The fire was under control at midday Monday, Sunoco Inc. spokesman Thomas Golembeski said.

"The fire is still burning, but it's getting smaller and weakening," he said.

The company won't be able to assess the extent of the damage until it is safe to go in to the area.

Authorities and company officials said no injuries were reported and no evacuations of surrounding neighborhoods were ordered.

The 781-acre complex ranks 39th by total production out of the nation's 150 operating refineries, according to the U.S. Department of Energy. Golembeski said the blast hit an area that makes a chemical used in plastics and declined to say if any gasoline production was affected.

"There has been some production impact to other units in the refinery ... I can't quantify it at this point," he said.

Experts say there is plenty of gasoline supply nationwide because Americans are driving much less in the recession.

All workers at the plant have been accounted for, Golembeski said.

The refinery was still open Monday morning and some production employees were reporting to work.

Golembeski said the company was monitoring air quality every hour and the readings indicated that "the situation is safe."

New Castle County, Del., county councilman John Cartier said he felt the blast and could see the flames from his home at least three miles from the refinery.

"It was almost like seismic," he told The (Wilmington) News Journal. "My house was rocked. It was a big large boom."

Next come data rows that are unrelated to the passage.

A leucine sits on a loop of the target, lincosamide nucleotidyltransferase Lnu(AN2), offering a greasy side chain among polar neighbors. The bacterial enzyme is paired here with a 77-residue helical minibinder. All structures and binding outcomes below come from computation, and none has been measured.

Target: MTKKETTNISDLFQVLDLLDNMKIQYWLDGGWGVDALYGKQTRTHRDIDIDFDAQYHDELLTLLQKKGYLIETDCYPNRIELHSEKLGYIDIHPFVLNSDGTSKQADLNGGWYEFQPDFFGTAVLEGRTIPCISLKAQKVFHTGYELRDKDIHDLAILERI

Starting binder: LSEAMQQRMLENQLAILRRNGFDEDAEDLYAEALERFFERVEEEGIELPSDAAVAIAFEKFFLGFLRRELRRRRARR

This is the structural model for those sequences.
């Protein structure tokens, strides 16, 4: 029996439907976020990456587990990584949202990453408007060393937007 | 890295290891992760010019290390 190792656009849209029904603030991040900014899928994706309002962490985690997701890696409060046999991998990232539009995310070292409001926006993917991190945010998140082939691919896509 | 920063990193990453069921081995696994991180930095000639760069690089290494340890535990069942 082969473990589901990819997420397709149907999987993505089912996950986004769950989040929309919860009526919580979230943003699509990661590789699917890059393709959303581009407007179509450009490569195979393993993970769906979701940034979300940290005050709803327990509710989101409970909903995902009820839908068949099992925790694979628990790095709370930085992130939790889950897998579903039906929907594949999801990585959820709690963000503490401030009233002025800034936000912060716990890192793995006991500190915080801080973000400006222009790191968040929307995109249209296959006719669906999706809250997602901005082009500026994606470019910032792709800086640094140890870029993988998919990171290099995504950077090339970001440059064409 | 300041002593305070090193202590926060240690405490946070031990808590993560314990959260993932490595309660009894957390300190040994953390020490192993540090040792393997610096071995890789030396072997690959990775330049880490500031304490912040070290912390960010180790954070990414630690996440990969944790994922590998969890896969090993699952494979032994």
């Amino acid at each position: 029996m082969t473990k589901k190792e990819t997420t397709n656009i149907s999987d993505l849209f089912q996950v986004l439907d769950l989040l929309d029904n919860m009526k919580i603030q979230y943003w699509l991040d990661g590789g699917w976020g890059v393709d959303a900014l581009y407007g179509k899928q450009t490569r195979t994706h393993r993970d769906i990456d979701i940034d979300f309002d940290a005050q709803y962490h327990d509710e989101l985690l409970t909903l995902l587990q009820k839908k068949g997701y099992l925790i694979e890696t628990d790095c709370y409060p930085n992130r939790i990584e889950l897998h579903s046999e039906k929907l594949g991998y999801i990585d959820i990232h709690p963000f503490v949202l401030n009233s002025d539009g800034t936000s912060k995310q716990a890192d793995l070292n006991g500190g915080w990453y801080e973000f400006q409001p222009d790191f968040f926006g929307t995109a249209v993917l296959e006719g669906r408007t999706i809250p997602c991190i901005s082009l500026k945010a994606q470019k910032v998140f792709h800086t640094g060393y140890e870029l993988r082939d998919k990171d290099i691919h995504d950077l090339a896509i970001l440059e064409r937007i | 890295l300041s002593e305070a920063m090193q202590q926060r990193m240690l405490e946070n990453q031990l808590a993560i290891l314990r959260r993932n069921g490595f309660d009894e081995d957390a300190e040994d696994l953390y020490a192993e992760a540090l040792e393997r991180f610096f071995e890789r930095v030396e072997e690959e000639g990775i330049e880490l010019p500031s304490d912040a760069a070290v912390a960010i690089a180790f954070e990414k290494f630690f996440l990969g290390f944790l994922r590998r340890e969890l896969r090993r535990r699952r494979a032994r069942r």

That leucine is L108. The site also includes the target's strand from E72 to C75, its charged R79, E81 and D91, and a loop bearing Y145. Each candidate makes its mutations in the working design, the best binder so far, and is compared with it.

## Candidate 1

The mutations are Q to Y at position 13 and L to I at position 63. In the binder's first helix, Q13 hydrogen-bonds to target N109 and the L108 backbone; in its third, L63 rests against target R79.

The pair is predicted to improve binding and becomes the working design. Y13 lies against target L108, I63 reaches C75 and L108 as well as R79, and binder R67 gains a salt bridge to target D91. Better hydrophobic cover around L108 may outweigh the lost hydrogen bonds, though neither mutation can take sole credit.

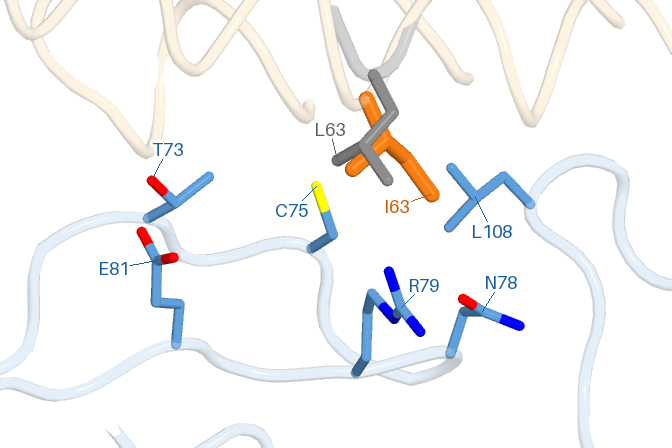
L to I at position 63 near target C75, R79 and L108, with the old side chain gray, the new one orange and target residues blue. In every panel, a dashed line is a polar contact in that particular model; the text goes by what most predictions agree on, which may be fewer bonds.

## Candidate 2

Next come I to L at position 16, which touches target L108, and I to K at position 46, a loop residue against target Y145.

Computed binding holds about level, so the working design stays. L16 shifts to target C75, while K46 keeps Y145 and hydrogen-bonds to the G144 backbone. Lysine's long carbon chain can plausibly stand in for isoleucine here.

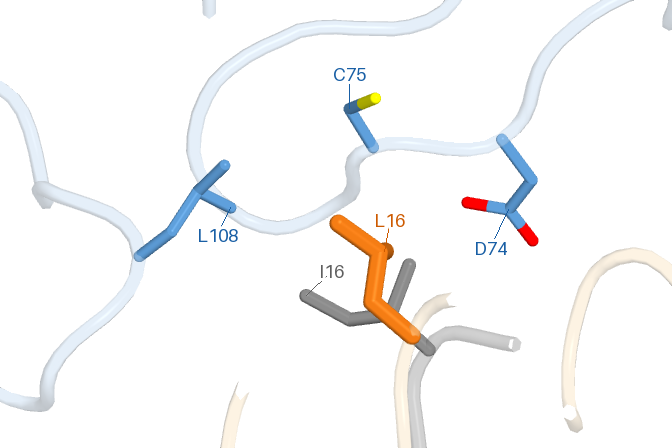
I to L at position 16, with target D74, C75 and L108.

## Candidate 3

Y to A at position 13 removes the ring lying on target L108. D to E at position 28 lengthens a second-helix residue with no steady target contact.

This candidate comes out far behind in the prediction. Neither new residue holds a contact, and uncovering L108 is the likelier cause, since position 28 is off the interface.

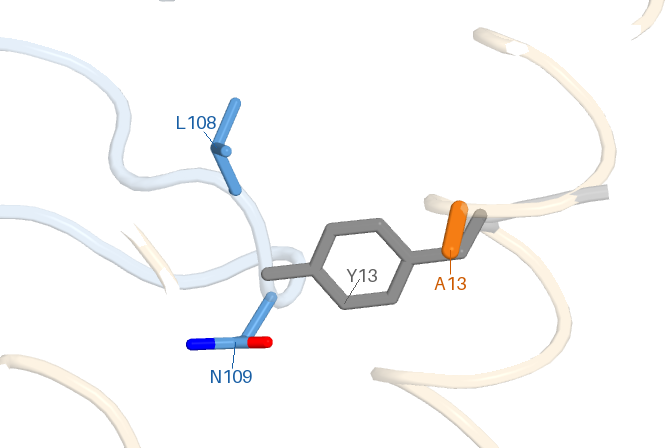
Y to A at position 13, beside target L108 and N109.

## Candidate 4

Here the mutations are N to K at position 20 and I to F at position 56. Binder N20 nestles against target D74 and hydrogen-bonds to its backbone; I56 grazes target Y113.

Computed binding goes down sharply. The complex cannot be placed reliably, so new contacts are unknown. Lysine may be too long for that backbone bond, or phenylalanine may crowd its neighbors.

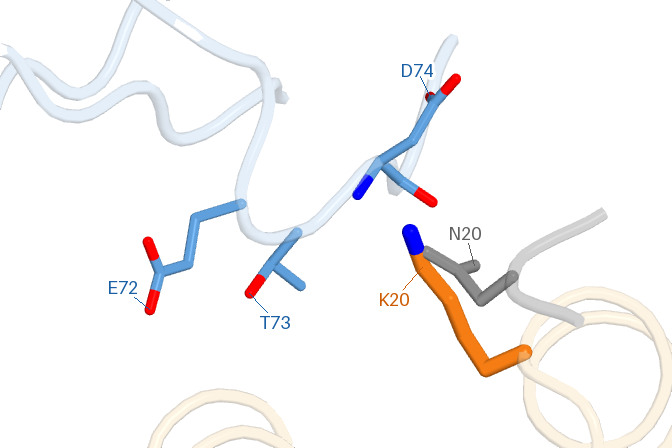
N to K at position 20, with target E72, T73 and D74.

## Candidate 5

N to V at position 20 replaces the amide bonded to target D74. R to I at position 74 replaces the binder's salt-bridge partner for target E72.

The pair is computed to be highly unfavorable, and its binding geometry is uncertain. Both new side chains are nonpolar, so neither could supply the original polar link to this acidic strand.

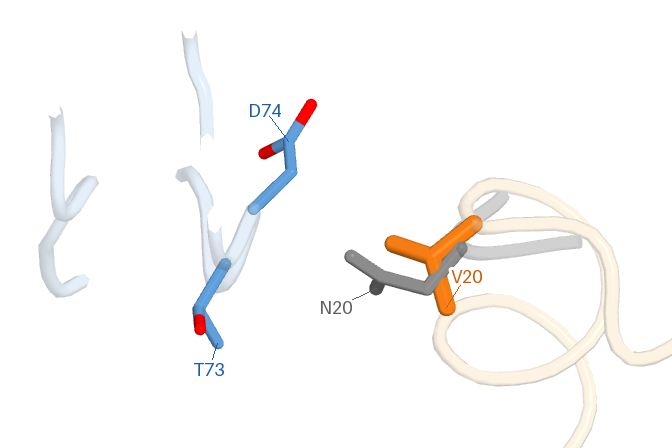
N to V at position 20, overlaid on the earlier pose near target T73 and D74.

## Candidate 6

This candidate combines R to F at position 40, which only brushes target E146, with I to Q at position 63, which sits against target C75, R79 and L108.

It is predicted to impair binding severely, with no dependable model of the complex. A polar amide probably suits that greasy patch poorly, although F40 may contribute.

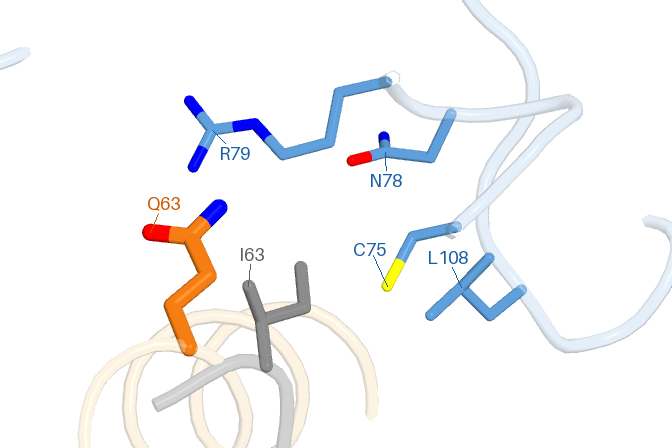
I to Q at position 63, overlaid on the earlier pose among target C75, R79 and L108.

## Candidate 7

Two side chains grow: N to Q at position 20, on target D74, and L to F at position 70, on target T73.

At one point, up to 50 firefighters from Delaware and Pennsylvania were at the scene.

Sunoco investigators and the Delaware state fire marshal will determine what caused the explosion, which occurred at the refinery's ethylene complex. Ethylene is a feed stock used in the production of plastics.

Golembeski said the explosion and fire was contained to the ethylene unit and did not affect an adjacent chemical plant that makes polypropylene, a tough plastic used for food containers and molded auto parts, among many other items. The ethylene unit has been shut down.

But some refining production in other units was affected, and he said the company was working with two of its upriver refineries - at Philadelphia and Westville, N.J. - to "optimize production" and meet customer demands.

"We have excess capacity at the other refineries, so we can ramp up a little bit," Golembeski said.

He did not specify how much production was affected at facility that processes about 175,000 barrels of sweet crude oil per day into various petroleum products including gasoline, jet fuel and home heating oil. The Philadelphia refinery can process about 330,000 barrels per day, and the New Jersey refinery has a capacity of 150,000 barrels per day.

The refinery adjoins an international seaport and operates around the clock seven days a week with about 700 employees. It refines oil primarily from fields in the North Sea and West Africa.